His feet took him to London in the late 1880s; his timing allowed him to adapt when the clog-dancing craze evaporated. In the 1890s, he ruled Drury Lane as pantomine dame of the decade. His limbs were a whirligig of perpetual motion. At the start of his act, he would run to the front of the stage, drum his feet fast, throw up one leg for a long moment, and then crack it down on the boards. He created a host of chattering characters, and developed a hugely popular double act with nineteen-stone Herbert Campbell, who towered over him.

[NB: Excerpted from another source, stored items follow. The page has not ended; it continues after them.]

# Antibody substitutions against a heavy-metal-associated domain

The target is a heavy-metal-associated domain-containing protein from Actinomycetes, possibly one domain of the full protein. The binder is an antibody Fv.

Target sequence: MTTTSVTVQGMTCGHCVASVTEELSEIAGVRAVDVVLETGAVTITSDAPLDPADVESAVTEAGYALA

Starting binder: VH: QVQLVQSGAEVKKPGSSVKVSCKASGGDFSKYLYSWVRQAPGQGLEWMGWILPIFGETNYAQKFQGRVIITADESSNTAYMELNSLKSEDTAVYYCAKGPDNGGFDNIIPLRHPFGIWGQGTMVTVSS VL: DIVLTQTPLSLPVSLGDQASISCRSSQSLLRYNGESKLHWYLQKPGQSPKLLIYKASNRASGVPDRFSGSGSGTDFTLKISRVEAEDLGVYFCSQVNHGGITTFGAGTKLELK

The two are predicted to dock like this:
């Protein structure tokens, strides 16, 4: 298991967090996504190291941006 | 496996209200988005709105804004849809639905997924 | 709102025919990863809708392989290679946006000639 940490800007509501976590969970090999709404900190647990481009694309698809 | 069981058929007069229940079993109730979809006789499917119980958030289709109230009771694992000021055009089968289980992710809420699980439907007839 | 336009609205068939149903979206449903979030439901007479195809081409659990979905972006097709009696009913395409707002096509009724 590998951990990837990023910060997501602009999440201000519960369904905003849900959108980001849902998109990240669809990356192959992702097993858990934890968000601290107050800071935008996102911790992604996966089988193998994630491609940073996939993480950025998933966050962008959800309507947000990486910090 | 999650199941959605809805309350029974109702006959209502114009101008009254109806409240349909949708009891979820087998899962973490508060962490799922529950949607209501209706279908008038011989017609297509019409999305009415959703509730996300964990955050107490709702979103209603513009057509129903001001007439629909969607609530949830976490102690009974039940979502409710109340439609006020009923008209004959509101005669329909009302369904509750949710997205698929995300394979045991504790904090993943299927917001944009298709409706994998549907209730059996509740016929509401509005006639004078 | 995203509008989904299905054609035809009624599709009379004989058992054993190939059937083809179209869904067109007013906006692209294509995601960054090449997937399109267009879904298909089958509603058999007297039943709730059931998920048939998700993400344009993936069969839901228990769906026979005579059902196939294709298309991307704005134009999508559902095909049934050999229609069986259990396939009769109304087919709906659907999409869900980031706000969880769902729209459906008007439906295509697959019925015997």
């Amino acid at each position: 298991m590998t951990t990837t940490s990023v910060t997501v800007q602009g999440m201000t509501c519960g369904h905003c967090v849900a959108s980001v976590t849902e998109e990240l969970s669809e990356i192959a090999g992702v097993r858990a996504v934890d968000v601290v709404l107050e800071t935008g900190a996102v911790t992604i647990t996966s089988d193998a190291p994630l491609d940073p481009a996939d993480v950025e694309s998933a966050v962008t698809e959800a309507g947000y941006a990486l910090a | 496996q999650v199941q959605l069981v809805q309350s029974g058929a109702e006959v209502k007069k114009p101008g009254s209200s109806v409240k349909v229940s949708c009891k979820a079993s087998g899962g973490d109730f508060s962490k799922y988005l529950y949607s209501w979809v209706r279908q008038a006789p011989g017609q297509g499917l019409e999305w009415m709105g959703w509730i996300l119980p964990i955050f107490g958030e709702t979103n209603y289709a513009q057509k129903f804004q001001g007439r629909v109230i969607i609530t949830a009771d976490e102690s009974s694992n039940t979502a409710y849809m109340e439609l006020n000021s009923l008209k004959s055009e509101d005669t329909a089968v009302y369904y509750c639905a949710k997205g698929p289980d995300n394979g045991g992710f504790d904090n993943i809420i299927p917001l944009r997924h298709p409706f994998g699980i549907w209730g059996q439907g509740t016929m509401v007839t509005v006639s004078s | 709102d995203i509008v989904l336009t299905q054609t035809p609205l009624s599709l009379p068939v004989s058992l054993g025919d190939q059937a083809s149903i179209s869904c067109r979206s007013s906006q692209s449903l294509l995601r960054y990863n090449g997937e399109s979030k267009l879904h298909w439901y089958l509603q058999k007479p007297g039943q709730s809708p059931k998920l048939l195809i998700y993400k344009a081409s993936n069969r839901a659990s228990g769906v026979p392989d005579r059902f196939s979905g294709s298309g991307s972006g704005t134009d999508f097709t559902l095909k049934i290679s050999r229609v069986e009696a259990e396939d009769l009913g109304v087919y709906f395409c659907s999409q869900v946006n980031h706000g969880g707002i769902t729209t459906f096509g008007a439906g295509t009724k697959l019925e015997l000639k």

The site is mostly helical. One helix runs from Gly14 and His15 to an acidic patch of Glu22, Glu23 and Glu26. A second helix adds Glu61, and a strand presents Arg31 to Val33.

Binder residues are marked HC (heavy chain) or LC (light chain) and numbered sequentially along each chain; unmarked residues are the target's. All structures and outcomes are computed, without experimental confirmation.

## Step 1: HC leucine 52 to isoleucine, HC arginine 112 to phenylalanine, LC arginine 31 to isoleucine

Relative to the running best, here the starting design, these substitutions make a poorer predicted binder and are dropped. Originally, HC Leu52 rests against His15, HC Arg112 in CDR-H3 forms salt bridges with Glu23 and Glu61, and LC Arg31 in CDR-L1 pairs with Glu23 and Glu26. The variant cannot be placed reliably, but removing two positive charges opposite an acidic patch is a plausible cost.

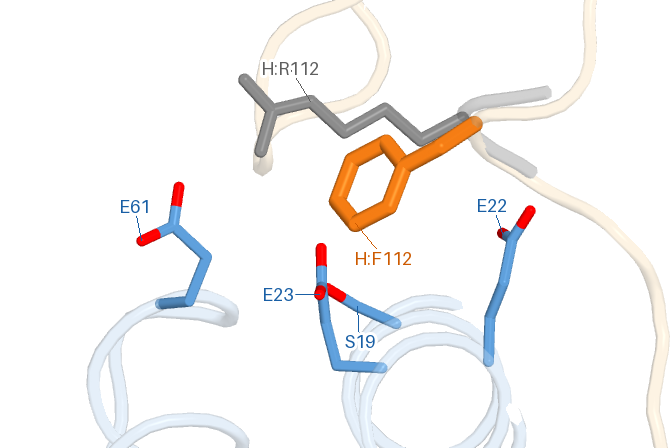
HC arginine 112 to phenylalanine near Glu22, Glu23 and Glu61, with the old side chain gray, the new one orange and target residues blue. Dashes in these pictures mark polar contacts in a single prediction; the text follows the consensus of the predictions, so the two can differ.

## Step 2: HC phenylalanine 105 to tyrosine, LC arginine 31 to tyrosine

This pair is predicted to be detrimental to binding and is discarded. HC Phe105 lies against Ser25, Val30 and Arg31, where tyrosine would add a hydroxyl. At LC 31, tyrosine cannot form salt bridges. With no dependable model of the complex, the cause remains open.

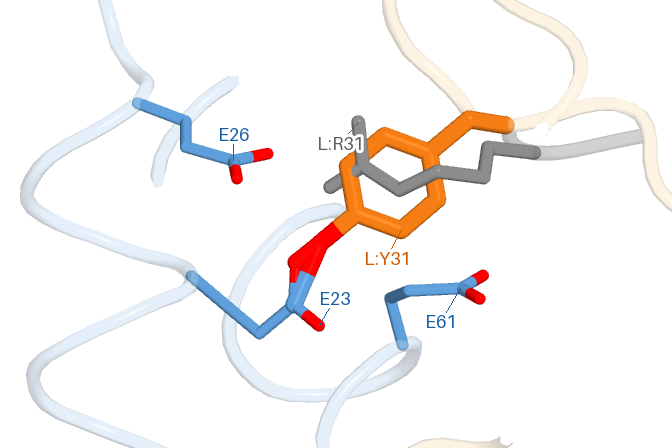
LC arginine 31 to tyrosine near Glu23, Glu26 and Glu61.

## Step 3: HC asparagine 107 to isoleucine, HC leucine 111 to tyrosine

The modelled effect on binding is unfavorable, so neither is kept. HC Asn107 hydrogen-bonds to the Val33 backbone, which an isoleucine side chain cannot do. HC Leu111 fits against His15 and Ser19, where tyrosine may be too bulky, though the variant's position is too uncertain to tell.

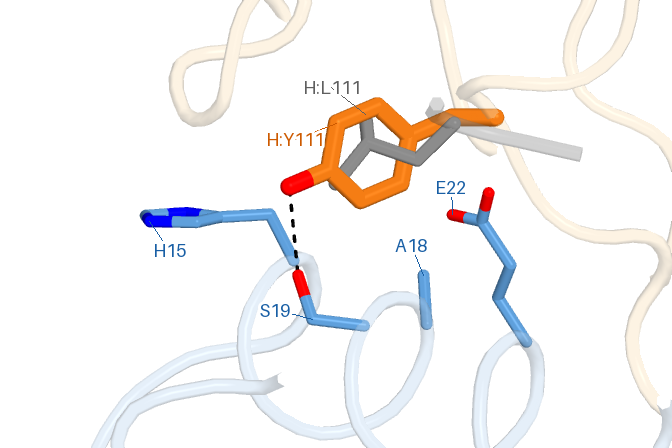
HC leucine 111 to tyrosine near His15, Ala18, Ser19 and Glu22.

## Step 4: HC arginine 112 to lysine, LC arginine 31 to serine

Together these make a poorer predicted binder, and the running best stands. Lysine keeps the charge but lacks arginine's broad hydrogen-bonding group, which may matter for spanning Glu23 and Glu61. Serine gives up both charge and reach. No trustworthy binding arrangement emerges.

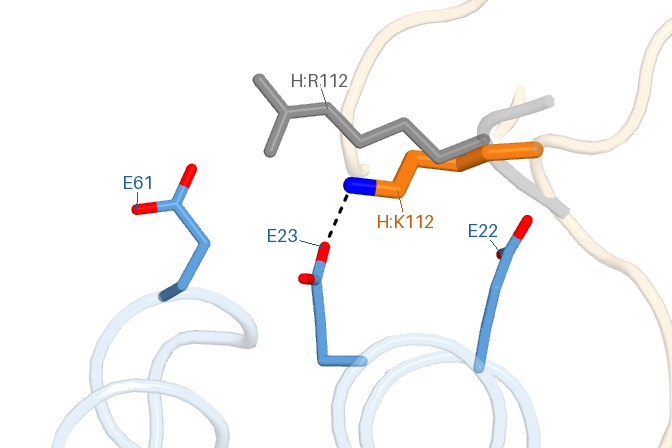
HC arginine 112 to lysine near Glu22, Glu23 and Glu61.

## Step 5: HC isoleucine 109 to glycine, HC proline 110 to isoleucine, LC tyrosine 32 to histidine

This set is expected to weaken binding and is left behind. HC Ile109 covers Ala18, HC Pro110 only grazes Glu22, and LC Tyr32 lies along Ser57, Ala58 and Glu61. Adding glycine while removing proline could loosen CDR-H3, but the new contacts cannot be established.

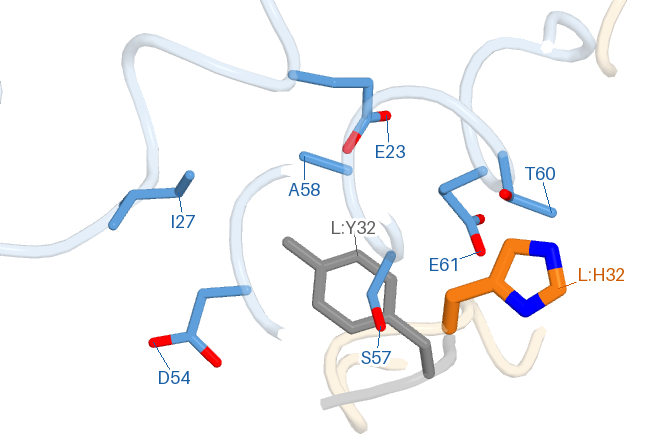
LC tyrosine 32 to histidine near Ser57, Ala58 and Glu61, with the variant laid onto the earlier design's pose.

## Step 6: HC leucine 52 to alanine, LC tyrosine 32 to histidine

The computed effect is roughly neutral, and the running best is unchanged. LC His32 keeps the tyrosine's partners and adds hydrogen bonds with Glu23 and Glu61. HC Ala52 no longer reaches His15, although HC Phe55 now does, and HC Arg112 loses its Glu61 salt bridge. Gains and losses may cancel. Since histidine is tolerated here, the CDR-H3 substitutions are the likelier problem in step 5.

Leno's tragedy may have been contracting syphilis in his teens, which killed him when he was just 43 - or so his doctors alleged. If right, it lay latent throughout his happy marriage (which produced six children, one of whom became the third Dan Leno). It is very possible that it was a brain tumour which was responsible, and not syphilis at all. At the turn of the century, its tertiary stage set in. He began to have fantasies of becoming a Shakespearean actor, turning up with 'eyes like a wounded animal' at the home of Constance Collier, a young leading lady in Sir Herbert Tree's company. But even in dementia's grip, in a nursing-home, he managed a startling gag. He indicated a clock, and asked a nurse "Is that clock quite right?" "Yes," she said. His answer was instant: "Then what's it doing here?"